### [WHAT THIS TASK INVOLVES]
Below are entries. Reproduce exactly the lines between the line holding "Y48T beside target L84, L85 and H86." and the line holding "## 5. L40R+P53A+D56E", inclusive, and only those.

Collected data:
⁂
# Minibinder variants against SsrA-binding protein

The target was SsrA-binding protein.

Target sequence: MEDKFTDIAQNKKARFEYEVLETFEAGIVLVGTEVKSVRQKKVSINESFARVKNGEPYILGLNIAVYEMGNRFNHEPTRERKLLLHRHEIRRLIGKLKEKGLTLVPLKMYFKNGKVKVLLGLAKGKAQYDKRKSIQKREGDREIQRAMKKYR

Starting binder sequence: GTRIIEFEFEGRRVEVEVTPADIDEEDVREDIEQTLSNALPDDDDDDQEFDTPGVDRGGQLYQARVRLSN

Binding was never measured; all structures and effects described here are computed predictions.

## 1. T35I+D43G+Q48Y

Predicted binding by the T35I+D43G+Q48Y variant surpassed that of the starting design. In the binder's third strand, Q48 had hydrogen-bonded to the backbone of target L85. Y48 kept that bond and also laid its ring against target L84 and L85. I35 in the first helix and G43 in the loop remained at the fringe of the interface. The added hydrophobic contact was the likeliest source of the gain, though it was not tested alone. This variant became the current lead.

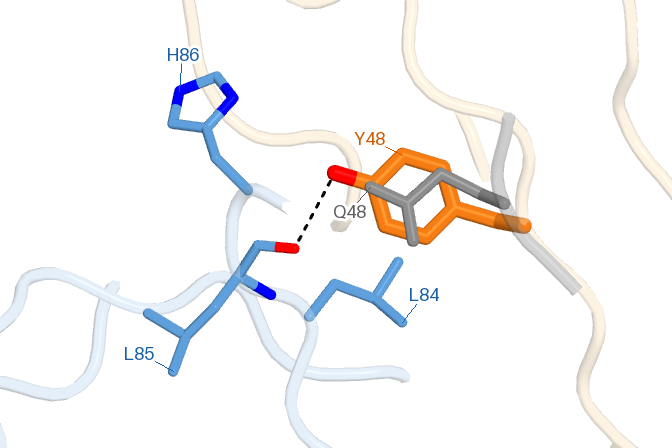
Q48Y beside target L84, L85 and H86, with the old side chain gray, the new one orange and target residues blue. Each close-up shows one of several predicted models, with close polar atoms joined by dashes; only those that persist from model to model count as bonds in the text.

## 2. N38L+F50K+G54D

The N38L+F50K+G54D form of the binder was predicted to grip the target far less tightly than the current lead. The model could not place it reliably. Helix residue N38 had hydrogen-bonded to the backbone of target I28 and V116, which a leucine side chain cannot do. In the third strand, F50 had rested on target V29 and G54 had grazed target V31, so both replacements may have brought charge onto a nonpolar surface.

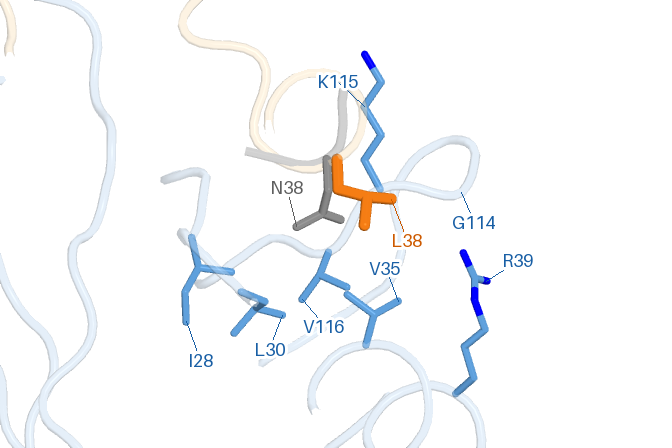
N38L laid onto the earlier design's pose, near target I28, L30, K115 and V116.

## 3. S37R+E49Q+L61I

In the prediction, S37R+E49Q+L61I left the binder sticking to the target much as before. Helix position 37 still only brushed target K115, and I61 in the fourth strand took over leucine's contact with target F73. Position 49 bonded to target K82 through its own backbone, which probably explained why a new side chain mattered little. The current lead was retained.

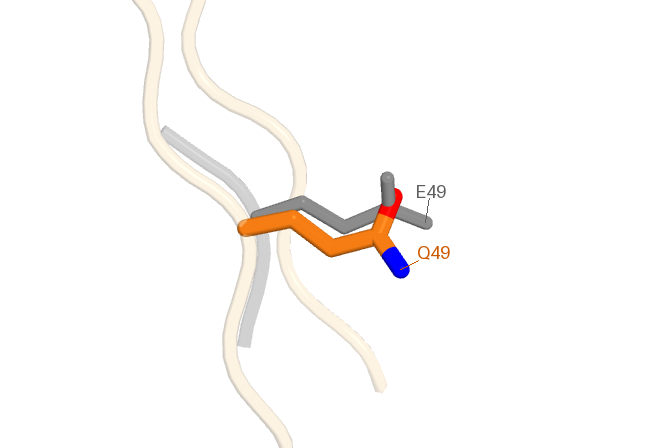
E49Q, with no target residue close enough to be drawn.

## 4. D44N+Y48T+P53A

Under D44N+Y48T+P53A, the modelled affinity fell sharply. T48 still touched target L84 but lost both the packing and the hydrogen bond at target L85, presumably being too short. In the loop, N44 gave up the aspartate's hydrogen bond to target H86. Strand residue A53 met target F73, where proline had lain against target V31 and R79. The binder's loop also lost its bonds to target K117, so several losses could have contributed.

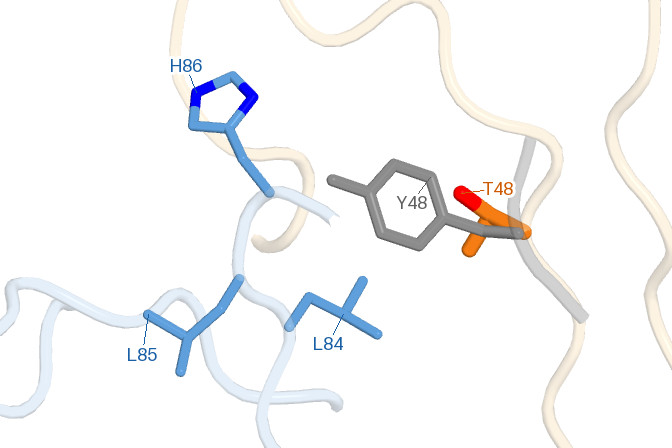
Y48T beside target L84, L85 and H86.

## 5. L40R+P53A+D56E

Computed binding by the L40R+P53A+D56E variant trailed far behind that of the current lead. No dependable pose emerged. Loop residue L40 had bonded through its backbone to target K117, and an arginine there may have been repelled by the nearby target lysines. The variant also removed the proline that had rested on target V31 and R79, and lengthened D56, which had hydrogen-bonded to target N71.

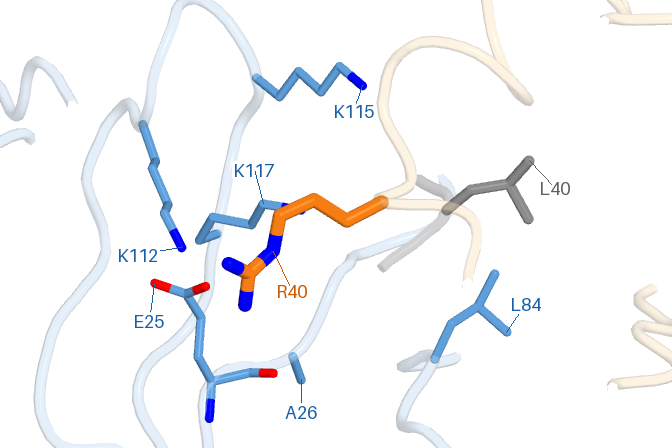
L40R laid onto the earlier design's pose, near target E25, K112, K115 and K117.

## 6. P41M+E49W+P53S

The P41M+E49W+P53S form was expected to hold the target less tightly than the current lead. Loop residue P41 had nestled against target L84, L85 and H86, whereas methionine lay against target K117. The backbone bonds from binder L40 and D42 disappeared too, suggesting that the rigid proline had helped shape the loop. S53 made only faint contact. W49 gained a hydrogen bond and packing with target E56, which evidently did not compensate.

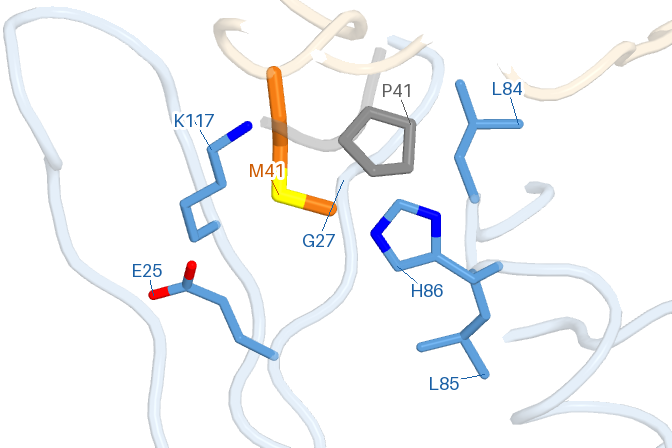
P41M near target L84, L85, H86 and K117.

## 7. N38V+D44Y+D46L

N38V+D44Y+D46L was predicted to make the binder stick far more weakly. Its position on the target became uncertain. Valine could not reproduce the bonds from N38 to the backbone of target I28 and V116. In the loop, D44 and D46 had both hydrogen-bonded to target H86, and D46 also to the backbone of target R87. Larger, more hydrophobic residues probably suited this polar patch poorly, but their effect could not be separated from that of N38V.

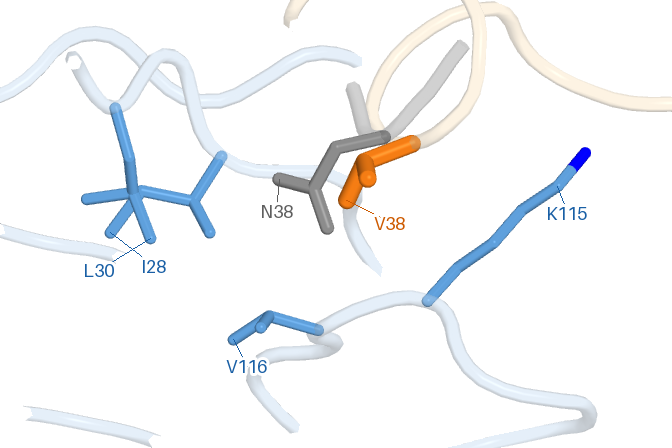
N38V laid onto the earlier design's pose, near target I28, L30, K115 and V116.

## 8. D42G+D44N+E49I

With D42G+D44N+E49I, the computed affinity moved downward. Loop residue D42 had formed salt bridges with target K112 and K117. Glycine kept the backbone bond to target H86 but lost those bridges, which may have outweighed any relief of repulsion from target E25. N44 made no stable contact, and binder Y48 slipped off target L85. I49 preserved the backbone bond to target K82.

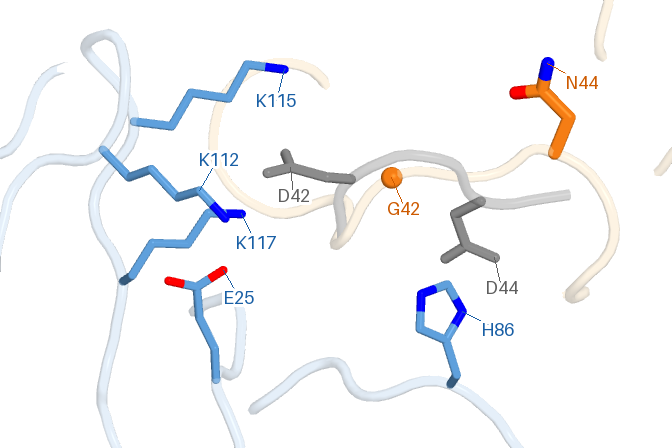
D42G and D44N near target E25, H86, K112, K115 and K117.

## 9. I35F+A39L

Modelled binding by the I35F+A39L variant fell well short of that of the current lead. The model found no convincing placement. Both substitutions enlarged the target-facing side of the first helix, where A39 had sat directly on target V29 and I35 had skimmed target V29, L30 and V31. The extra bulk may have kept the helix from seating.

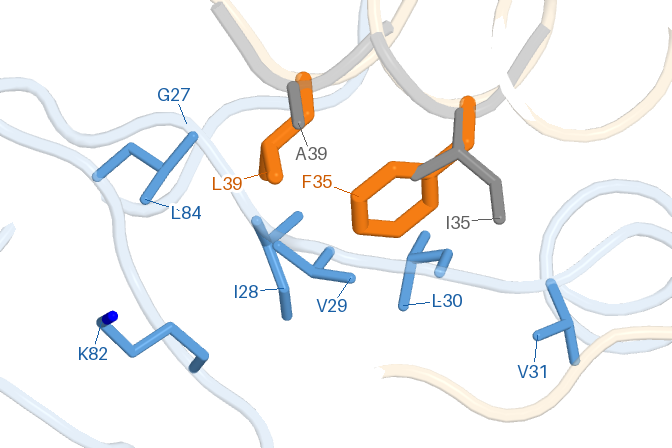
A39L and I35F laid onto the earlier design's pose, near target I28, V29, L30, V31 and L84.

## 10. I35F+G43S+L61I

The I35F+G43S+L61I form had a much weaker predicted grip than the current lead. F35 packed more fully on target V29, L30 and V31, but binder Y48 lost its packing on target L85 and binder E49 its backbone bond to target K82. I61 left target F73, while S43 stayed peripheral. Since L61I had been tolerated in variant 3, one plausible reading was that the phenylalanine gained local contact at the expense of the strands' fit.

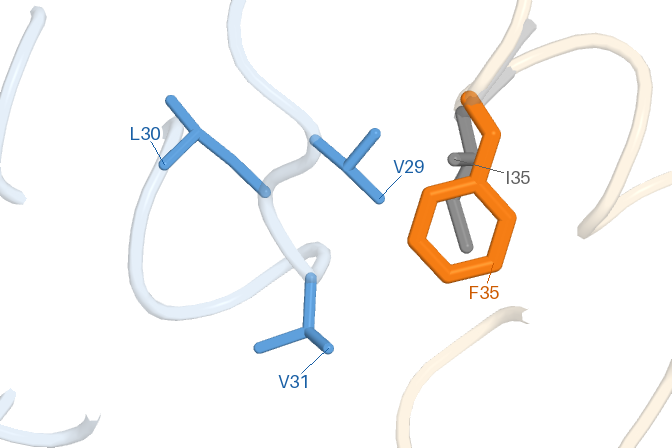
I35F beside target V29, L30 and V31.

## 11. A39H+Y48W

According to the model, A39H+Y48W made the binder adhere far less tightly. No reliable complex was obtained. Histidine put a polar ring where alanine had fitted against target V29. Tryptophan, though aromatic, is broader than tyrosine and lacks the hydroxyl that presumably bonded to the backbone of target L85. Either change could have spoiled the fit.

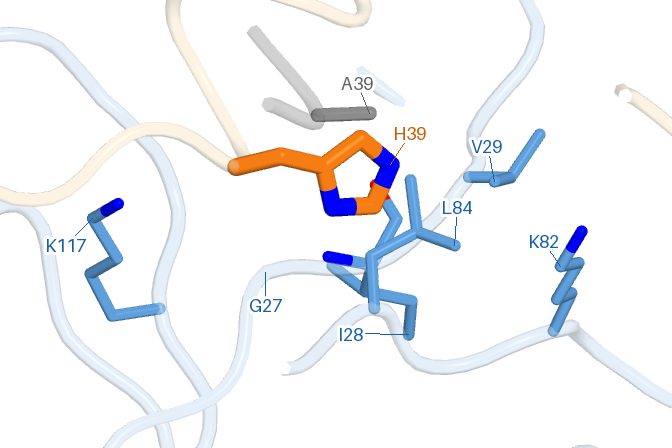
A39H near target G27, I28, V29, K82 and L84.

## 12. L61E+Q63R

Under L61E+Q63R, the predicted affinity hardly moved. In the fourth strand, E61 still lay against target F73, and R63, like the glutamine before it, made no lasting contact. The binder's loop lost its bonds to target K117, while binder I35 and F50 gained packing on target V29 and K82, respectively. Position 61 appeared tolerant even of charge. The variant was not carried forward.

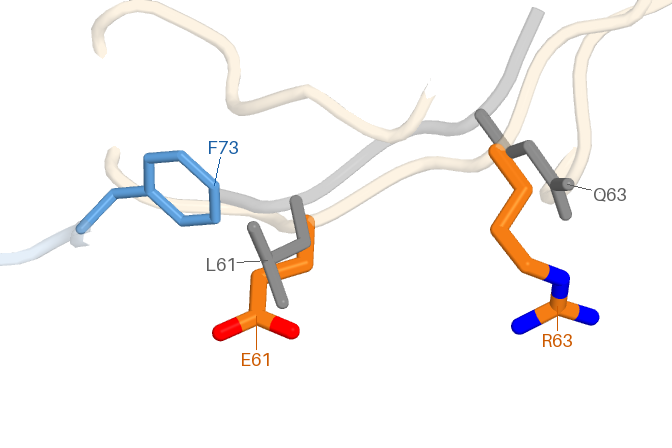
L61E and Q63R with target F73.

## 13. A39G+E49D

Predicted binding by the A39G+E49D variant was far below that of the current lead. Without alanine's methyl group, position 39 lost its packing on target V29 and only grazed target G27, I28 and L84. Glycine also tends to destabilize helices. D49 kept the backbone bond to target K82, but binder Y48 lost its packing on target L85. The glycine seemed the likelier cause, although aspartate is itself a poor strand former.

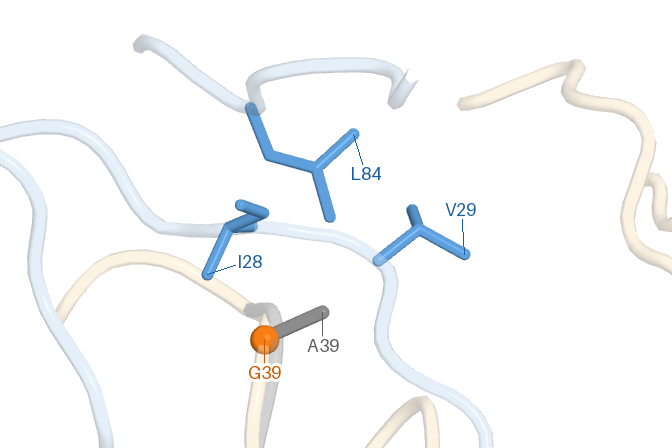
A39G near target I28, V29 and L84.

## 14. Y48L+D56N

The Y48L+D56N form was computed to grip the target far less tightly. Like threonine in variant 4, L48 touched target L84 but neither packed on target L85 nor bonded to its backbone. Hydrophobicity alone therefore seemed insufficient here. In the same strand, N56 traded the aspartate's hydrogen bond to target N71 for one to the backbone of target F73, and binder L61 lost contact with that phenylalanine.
⁂
### [RESULT OF THE TASK]
Y48T beside target L84, L85 and H86.

## 5. L40R+P53A+D56E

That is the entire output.